■ **Requirement**
With the pictures omitted, write out the entries that follow exactly as they stand.

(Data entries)
**********

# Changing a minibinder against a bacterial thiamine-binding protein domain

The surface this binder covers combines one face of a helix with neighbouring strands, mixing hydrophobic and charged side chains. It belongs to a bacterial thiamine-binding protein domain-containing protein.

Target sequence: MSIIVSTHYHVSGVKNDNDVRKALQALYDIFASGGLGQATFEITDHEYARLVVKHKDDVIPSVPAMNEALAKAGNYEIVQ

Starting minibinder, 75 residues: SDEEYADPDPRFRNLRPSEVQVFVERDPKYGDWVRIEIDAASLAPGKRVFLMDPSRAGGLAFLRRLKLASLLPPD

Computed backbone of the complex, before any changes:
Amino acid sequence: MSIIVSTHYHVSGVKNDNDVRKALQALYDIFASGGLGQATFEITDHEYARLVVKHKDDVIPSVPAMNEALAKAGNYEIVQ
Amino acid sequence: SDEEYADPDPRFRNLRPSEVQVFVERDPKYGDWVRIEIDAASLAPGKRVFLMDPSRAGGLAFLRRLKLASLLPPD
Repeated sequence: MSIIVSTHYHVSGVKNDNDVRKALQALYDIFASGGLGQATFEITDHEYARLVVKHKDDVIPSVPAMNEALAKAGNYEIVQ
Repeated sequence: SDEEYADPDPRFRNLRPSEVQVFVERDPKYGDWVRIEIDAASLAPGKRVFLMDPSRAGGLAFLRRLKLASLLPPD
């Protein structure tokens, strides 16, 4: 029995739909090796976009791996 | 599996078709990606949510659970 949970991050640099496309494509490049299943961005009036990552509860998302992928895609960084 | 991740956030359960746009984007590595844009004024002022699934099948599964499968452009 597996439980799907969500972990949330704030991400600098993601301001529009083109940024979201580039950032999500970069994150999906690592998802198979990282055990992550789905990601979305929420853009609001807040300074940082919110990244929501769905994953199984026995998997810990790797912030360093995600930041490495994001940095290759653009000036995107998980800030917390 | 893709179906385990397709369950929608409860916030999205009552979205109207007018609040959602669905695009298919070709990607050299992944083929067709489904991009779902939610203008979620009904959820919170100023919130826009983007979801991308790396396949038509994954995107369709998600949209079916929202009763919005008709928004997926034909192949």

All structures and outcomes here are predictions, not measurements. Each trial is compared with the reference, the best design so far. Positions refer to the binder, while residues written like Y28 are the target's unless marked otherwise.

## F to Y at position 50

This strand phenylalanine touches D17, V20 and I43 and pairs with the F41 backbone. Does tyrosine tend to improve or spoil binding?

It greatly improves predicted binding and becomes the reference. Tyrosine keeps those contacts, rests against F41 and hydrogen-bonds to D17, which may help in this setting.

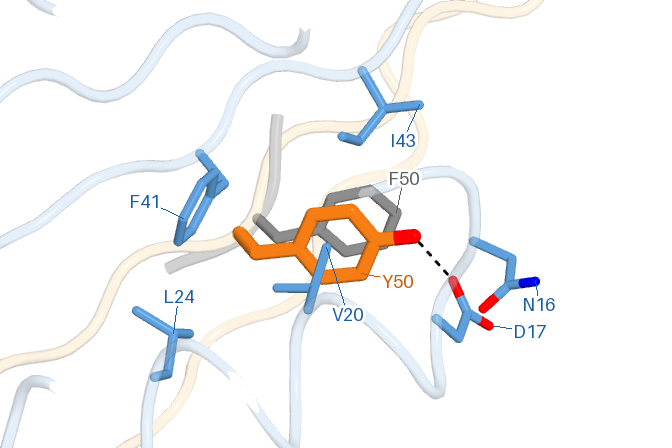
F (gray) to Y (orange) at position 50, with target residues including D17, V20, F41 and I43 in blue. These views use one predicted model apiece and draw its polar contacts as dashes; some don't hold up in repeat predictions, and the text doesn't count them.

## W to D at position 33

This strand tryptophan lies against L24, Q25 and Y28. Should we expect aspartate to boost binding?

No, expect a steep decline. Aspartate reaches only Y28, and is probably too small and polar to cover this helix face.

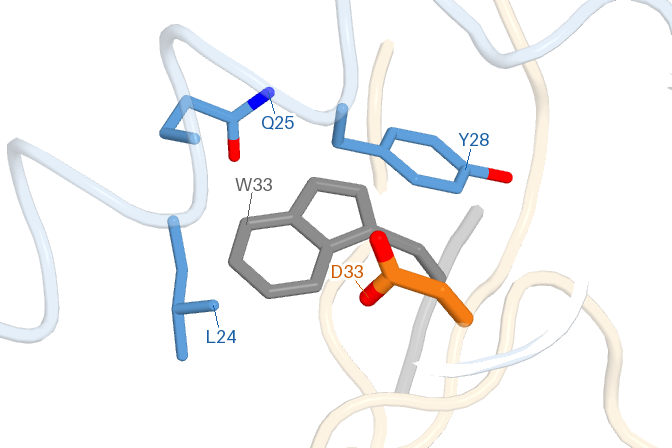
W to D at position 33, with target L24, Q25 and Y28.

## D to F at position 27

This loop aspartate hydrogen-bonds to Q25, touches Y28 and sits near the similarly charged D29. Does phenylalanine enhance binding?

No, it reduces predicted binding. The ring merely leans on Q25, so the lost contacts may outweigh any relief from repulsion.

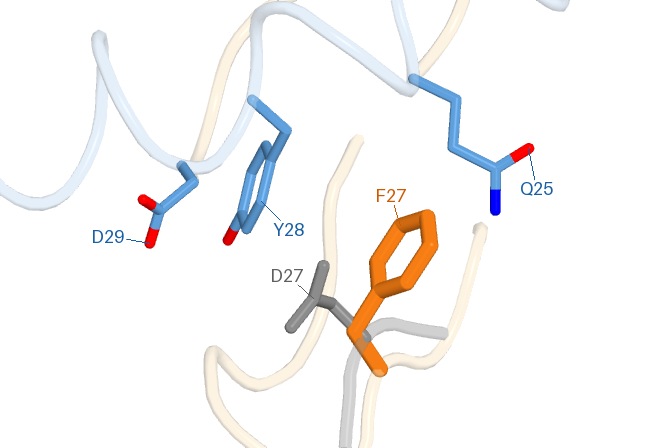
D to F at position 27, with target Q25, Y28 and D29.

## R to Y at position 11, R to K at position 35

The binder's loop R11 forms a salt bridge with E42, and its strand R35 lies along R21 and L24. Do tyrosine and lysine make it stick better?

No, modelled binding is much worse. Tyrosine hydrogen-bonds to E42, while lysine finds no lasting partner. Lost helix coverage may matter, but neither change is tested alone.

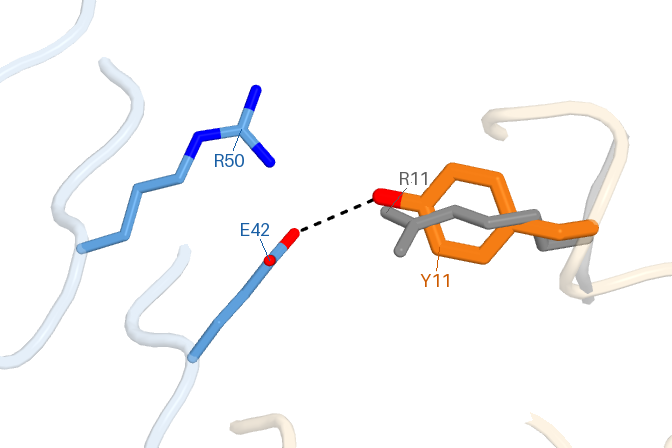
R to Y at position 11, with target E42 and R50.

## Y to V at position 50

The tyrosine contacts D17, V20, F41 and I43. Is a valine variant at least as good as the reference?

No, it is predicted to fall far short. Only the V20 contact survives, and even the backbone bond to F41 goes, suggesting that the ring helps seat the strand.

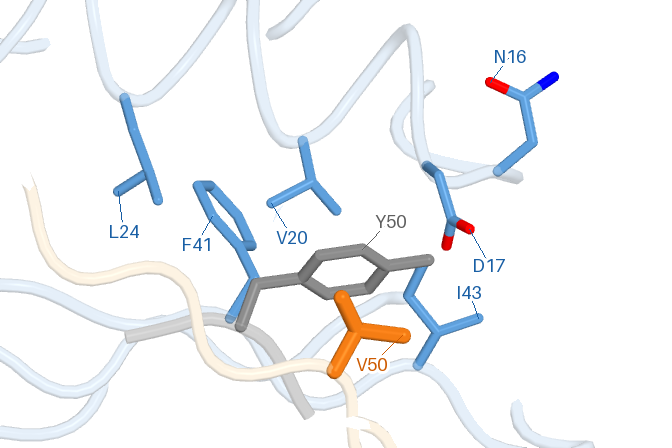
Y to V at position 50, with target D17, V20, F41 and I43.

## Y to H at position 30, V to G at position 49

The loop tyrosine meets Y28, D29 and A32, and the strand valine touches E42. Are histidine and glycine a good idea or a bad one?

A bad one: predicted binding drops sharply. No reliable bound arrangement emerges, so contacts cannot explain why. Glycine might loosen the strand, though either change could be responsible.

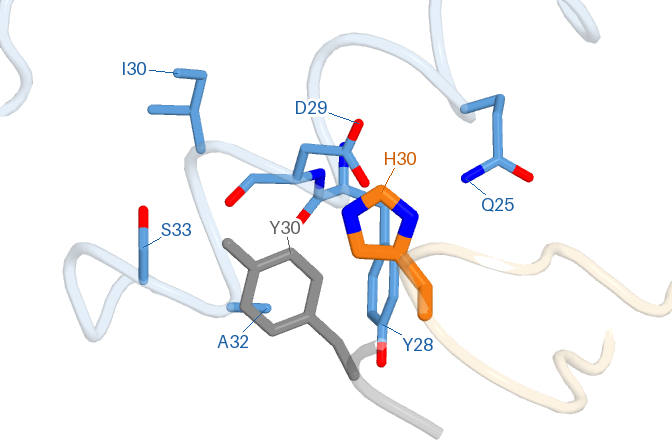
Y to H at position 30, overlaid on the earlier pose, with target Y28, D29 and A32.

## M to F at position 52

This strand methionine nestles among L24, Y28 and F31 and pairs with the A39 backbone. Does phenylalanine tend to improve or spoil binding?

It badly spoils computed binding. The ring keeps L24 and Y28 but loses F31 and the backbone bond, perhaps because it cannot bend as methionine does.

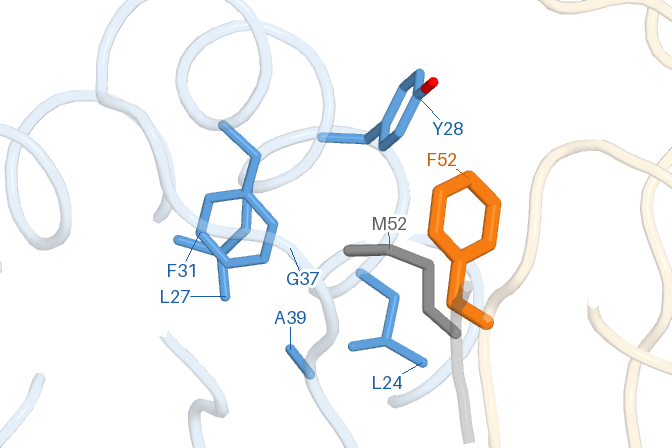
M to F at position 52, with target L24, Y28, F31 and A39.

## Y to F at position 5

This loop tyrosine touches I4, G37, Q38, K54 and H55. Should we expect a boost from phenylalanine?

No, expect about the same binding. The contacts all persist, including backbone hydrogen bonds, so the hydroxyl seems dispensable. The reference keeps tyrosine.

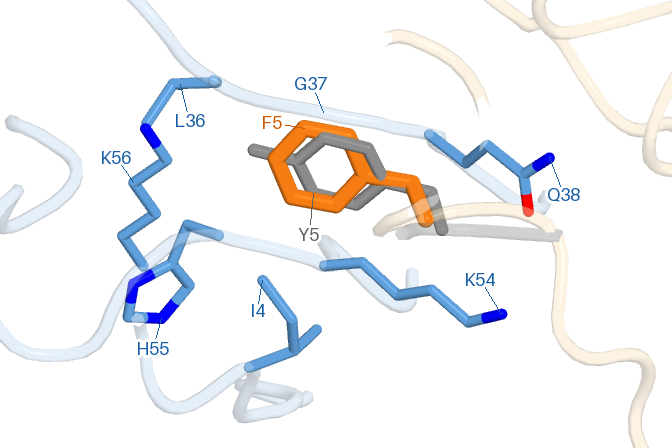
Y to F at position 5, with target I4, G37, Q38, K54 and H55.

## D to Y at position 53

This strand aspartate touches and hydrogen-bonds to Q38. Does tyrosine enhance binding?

**********

■ **Exercise output**
# Changing a minibinder against a bacterial thiamine-binding protein domain

The surface this binder covers combines one face of a helix with neighbouring strands, mixing hydrophobic and charged side chains. It belongs to a bacterial thiamine-binding protein domain-containing protein.

Target sequence: MSIIVSTHYHVSGVKNDNDVRKALQALYDIFASGGLGQATFEITDHEYARLVVKHKDDVIPSVPAMNEALAKAGNYEIVQ

Starting minibinder, 75 residues: SDEEYADPDPRFRNLRPSEVQVFVERDPKYGDWVRIEIDAASLAPGKRVFLMDPSRAGGLAFLRRLKLASLLPPD

Computed backbone of the complex, before any changes:
Amino acid sequence: MSIIVSTHYHVSGVKNDNDVRKALQALYDIFASGGLGQATFEITDHEYARLVVKHKDDVIPSVPAMNEALAKAGNYEIVQ
Amino acid sequence: SDEEYADPDPRFRNLRPSEVQVFVERDPKYGDWVRIEIDAASLAPGKRVFLMDPSRAGGLAFLRRLKLASLLPPD
Repeated sequence: MSIIVSTHYHVSGVKNDNDVRKALQALYDIFASGGLGQATFEITDHEYARLVVKHKDDVIPSVPAMNEALAKAGNYEIVQ
Repeated sequence: SDEEYADPDPRFRNLRPSEVQVFVERDPKYGDWVRIEIDAASLAPGKRVFLMDPSRAGGLAFLRRLKLASLLPPD
């Protein structure tokens, strides 16, 4: 029995739909090796976009791996 | 599996078709990606949510659970 949970991050640099496309494509490049299943961005009036990552509860998302992928895609960084 | 991740956030359960746009984007590595844009004024002022699934099948599964499968452009 597996439980799907969500972990949330704030991400600098993601301001529009083109940024979201580039950032999500970069994150999906690592998802198979990282055990992550789905990601979305929420853009609001807040300074940082919110990244929501769905994953199984026995998997810990790797912030360093995600930041490495994001940095290759653009000036995107998980800030917390 | 893709179906385990397709369950929608409860916030999205009552979205109207007018609040959602669905695009298919070709990607050299992944083929067709489904991009779902939610203008979620009904959820919170100023919130826009983007979801991308790396396949038509994954995107369709998600949209079916929202009763919005008709928004997926034909192949």

All structures and outcomes here are predictions, not measurements. Each trial is compared with the reference, the best design so far. Positions refer to the binder, while residues written like Y28 are the target's unless marked otherwise.

## F to Y at position 50

This strand phenylalanine touches D17, V20 and I43 and pairs with the F41 backbone. Does tyrosine tend to improve or spoil binding?

It greatly improves predicted binding and becomes the reference. Tyrosine keeps those contacts, rests against F41 and hydrogen-bonds to D17, which may help in this setting.

F (gray) to Y (orange) at position 50, with target residues including D17, V20, F41 and I43 in blue. These views use one predicted model apiece and draw its polar contacts as dashes; some don't hold up in repeat predictions, and the text doesn't count them.

## W to D at position 33

This strand tryptophan lies against L24, Q25 and Y28. Should we expect aspartate to boost binding?

No, expect a steep decline. Aspartate reaches only Y28, and is probably too small and polar to cover this helix face.

W to D at position 33, with target L24, Q25 and Y28.

## D to F at position 27

This loop aspartate hydrogen-bonds to Q25, touches Y28 and sits near the similarly charged D29. Does phenylalanine enhance binding?

No, it reduces predicted binding. The ring merely leans on Q25, so the lost contacts may outweigh any relief from repulsion.

D to F at position 27, with target Q25, Y28 and D29.

## R to Y at position 11, R to K at position 35

The binder's loop R11 forms a salt bridge with E42, and its strand R35 lies along R21 and L24. Do tyrosine and lysine make it stick better?

No, modelled binding is much worse. Tyrosine hydrogen-bonds to E42, while lysine finds no lasting partner. Lost helix coverage may matter, but neither change is tested alone.

R to Y at position 11, with target E42 and R50.

## Y to V at position 50

The tyrosine contacts D17, V20, F41 and I43. Is a valine variant at least as good as the reference?

No, it is predicted to fall far short. Only the V20 contact survives, and even the backbone bond to F41 goes, suggesting that the ring helps seat the strand.

Y to V at position 50, with target D17, V20, F41 and I43.

## Y to H at position 30, V to G at position 49

The loop tyrosine meets Y28, D29 and A32, and the strand valine touches E42. Are histidine and glycine a good idea or a bad one?

A bad one: predicted binding drops sharply. No reliable bound arrangement emerges, so contacts cannot explain why. Glycine might loosen the strand, though either change could be responsible.

Y to H at position 30, overlaid on the earlier pose, with target Y28, D29 and A32.

## M to F at position 52

This strand methionine nestles among L24, Y28 and F31 and pairs with the A39 backbone. Does phenylalanine tend to improve or spoil binding?

It badly spoils computed binding. The ring keeps L24 and Y28 but loses F31 and the backbone bond, perhaps because it cannot bend as methionine does.

M to F at position 52, with target L24, Y28, F31 and A39.

## Y to F at position 5

This loop tyrosine touches I4, G37, Q38, K54 and H55. Should we expect a boost from phenylalanine?

No, expect about the same binding. The contacts all persist, including backbone hydrogen bonds, so the hydroxyl seems dispensable. The reference keeps tyrosine.

Y to F at position 5, with target I4, G37, Q38, K54 and H55.

## D to Y at position 53

This strand aspartate touches and hydrogen-bonds to Q38. Does tyrosine enhance binding?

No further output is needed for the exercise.